Daljit Singh

Personal information
- Born: 1941 or 1942 (age 83–84)
- Role: Wicket-keeper
- Relations: Simone Singh (daughter)

Domestic team information
- 1961/62–1964/65: Services
- 1963/64: Northern Punjab
- 1965/66: Delhi
- 1966/67–1978/79: Bihar

Career statistics
| Competition | FC | List A |
| Matches | 87 | 3 |
| Runs scored | 3,964 | 28 |
| Batting average | 32.76 | 14.00 |
| 100s/50s | 7/19 | 0/0 |
| Top score | 145 | 27 |
| Balls bowled | 72 | – |
| Wickets | 1 | – |
| Bowling average | 59.00 | – |
| 5 wickets in innings | 0 | – |
| 10 wickets in match | 0 | n/a |
| Best bowling | 1/15 | – |
| Catches/stumpings | 157/68 | 4/0 |
- Source: ESPNcricinfo, 14 January 2016

= Daljit Singh (cricketer, born 1940s) =

Indian cricketer (born c. 1940)

Daljit Singh (born 1940 or 1941) is an Indian former first-class cricketer and pitch curator. He played for various teams during his career from 1961/62 to 1978/79. After his playing career, he became a pitch curator and chairman of the grounds and pitches committee of the Board of Control for Cricket in India.

==Life and career==
Singh was a wicket-keeper batsman who appeared in 87 first-class and 3 List A matches. The teams he represented include Services, Northern Punjab, Delhi, Bihar, North Zone and East Zone. He was a prolific wicket-keeper and batsman, effecting more than 200 dismissals and scoring close to 4000 runs. He was working for the Indian Navy when he started his cricket career with Services. He played for Bihar for 12 seasons and also captained them to 1975–76 Ranji Trophy final.
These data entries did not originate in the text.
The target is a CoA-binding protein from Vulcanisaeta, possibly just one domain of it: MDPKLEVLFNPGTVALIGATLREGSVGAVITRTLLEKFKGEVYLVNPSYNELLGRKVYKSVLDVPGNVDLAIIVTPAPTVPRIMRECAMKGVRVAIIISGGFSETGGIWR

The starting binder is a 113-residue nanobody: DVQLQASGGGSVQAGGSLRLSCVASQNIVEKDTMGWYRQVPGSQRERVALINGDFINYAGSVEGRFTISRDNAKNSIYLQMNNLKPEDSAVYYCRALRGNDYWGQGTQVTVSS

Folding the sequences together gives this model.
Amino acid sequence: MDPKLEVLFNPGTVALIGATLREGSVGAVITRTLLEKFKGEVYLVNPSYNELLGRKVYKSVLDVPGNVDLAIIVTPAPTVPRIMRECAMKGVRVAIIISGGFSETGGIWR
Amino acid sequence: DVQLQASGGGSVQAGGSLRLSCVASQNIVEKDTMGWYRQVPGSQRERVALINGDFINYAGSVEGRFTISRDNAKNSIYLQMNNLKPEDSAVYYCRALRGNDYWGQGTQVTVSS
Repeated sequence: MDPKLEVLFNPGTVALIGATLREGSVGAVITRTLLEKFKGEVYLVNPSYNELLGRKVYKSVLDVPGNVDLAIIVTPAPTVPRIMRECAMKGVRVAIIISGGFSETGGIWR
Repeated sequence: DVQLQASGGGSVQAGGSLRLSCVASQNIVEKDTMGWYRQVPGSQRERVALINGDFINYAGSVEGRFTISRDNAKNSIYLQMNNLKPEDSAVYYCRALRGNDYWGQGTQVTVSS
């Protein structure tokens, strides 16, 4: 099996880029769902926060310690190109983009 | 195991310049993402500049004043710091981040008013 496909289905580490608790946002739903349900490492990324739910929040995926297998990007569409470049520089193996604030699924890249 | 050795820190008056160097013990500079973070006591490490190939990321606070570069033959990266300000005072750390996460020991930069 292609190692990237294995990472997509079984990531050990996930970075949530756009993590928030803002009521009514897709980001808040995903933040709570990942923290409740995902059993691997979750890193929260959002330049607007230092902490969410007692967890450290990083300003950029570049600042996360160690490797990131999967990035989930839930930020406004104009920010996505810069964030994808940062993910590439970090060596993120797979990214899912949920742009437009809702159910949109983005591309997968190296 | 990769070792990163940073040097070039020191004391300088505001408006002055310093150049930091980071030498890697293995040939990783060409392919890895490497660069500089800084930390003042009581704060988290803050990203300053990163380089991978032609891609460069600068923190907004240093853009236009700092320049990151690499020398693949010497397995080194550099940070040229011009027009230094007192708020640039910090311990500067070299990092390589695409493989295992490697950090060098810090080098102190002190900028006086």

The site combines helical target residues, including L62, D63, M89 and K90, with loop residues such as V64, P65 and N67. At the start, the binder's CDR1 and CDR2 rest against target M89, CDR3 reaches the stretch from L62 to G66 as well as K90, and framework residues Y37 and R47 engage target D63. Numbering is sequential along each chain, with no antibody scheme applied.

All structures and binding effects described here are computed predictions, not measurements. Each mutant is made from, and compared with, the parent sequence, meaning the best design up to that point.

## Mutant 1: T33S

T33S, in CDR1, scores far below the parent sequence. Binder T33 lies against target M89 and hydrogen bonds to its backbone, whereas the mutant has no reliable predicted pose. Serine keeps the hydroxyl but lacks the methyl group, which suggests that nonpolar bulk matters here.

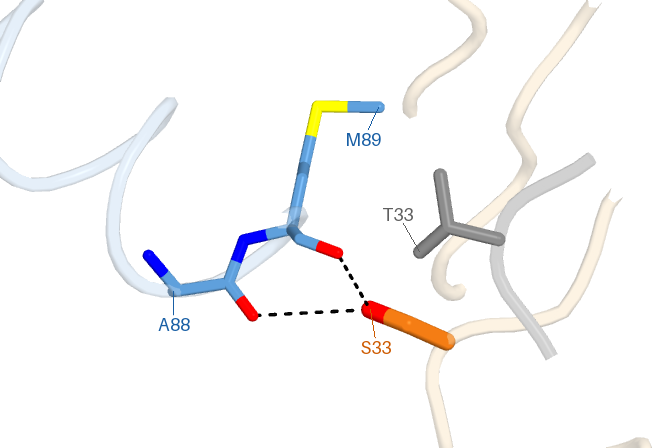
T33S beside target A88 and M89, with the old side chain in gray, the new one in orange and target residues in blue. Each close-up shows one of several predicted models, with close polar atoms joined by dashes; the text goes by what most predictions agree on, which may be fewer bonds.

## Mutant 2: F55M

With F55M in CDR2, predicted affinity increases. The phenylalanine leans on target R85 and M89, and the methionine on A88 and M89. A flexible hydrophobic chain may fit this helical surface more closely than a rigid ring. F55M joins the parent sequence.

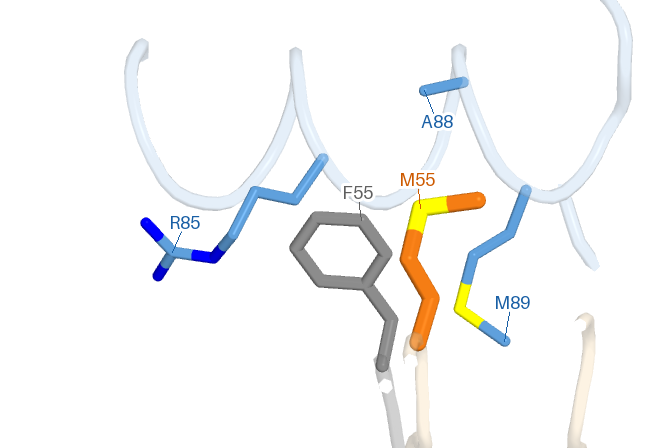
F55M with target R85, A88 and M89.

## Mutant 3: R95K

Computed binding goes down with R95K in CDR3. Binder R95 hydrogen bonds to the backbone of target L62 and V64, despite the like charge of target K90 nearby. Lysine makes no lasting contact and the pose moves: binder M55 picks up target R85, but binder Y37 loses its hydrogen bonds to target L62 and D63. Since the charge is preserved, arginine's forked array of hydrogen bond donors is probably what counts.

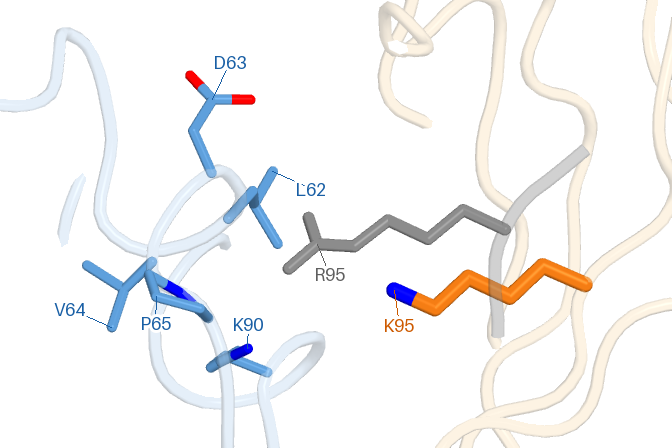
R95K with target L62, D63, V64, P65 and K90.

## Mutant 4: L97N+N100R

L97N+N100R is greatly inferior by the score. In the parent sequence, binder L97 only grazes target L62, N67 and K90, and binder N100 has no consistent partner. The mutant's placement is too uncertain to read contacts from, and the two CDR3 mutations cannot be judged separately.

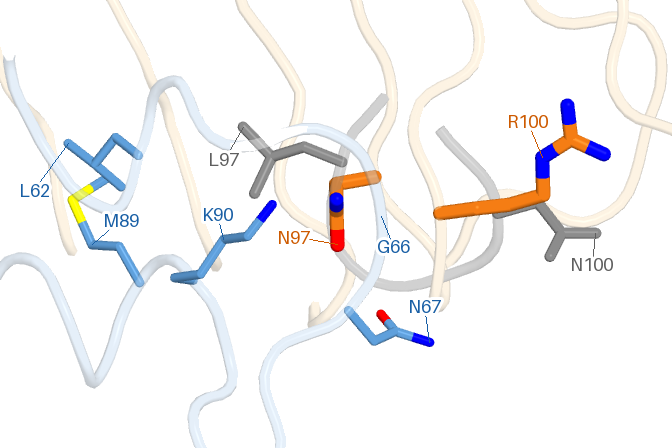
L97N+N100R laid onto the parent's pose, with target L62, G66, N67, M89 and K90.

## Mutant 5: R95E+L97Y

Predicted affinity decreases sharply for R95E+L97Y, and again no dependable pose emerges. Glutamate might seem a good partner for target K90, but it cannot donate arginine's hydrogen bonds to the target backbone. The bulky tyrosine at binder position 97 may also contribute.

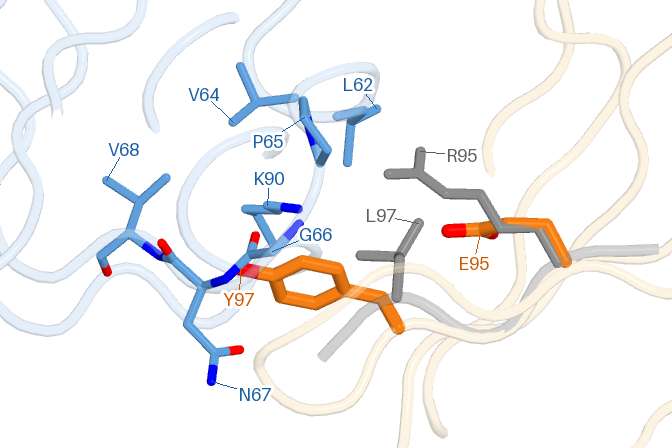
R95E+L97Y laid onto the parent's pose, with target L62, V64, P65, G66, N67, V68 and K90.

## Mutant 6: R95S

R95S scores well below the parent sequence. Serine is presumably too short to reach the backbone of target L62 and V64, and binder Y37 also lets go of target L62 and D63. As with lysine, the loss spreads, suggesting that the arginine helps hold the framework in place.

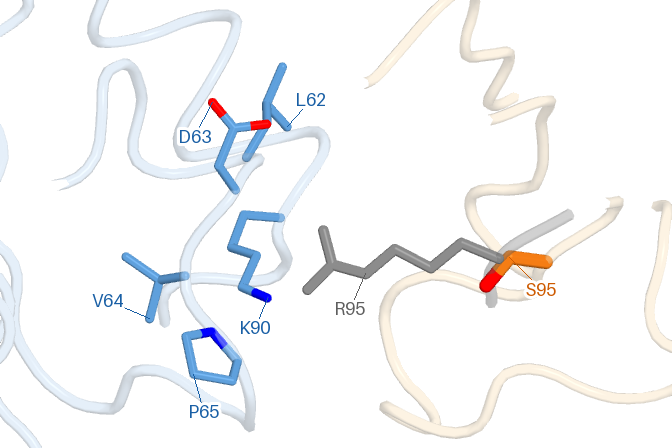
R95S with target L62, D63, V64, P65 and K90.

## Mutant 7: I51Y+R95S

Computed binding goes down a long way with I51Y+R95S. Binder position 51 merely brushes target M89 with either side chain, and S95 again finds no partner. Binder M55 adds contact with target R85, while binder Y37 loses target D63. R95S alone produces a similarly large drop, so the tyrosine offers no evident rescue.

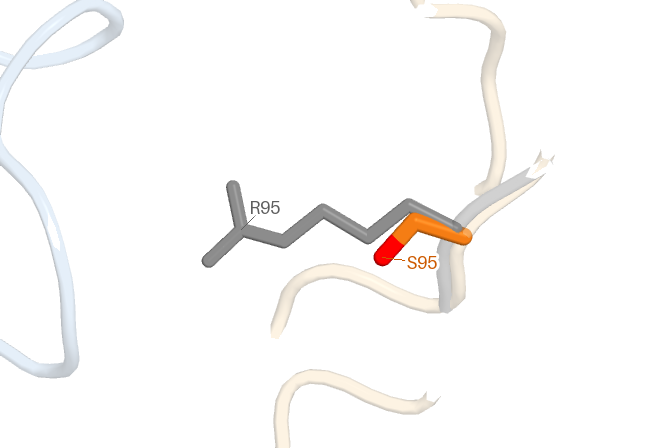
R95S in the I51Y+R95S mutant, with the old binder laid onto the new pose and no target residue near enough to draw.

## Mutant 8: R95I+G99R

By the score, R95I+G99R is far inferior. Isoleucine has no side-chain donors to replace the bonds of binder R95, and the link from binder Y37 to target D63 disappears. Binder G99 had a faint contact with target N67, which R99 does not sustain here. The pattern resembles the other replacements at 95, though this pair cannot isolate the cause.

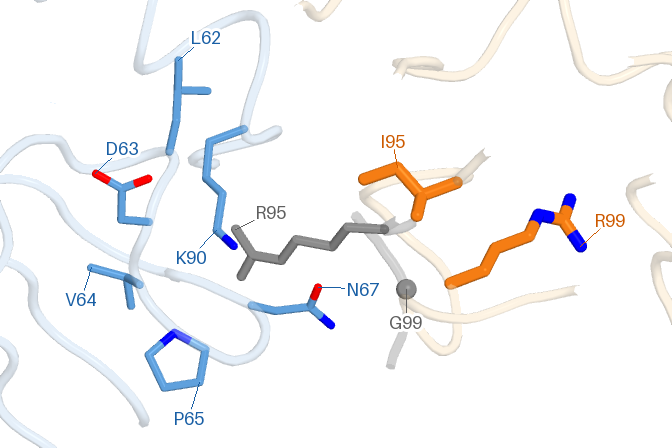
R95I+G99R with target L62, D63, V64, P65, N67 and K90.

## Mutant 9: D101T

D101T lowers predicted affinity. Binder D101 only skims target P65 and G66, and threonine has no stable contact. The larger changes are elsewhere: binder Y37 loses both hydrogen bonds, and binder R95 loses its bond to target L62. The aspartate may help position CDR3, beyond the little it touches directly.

Singh was employed with Tata Steel in Jamshedpur during his career with Bihar. He worked for one year at 10 Janpath, where he prepared a cricket pitch inside the residence of the Indian Prime Minister Lal Bahadur Shastri for Shastri's son who was interested in cricket. He worked for 22 years with Tata Steel as chief of community and rural development services, before being employed for three years in Bangalore by an NGO. During his stay in Bangalore he coached the likes of Rahul Dravid, Anil Kumble, Javagal Srinath and Venkatesh Prasad. He was then offered a coaching role with the Punjab team as well as a role with the under-construction stadium in Mohali by the Punjab Cricket Association (PCA) secretary I. S. Bindra.

He has been the curator of Mohali's PCA Stadium for over 20 years. He was a member of BCCI's first Pitch Committee that was formed in 1997. He worked as the chairman of the Board of Control for Cricket in India (BCCI) grounds and pitches committee but was sacked in December 2009 after an ODI at Delhi was called off with the match referee declaring the pitch "dangerous" and unsuitable for play. He became the chairman of BCCI's grounds and pitches committee again, and holds the position as of December 2015.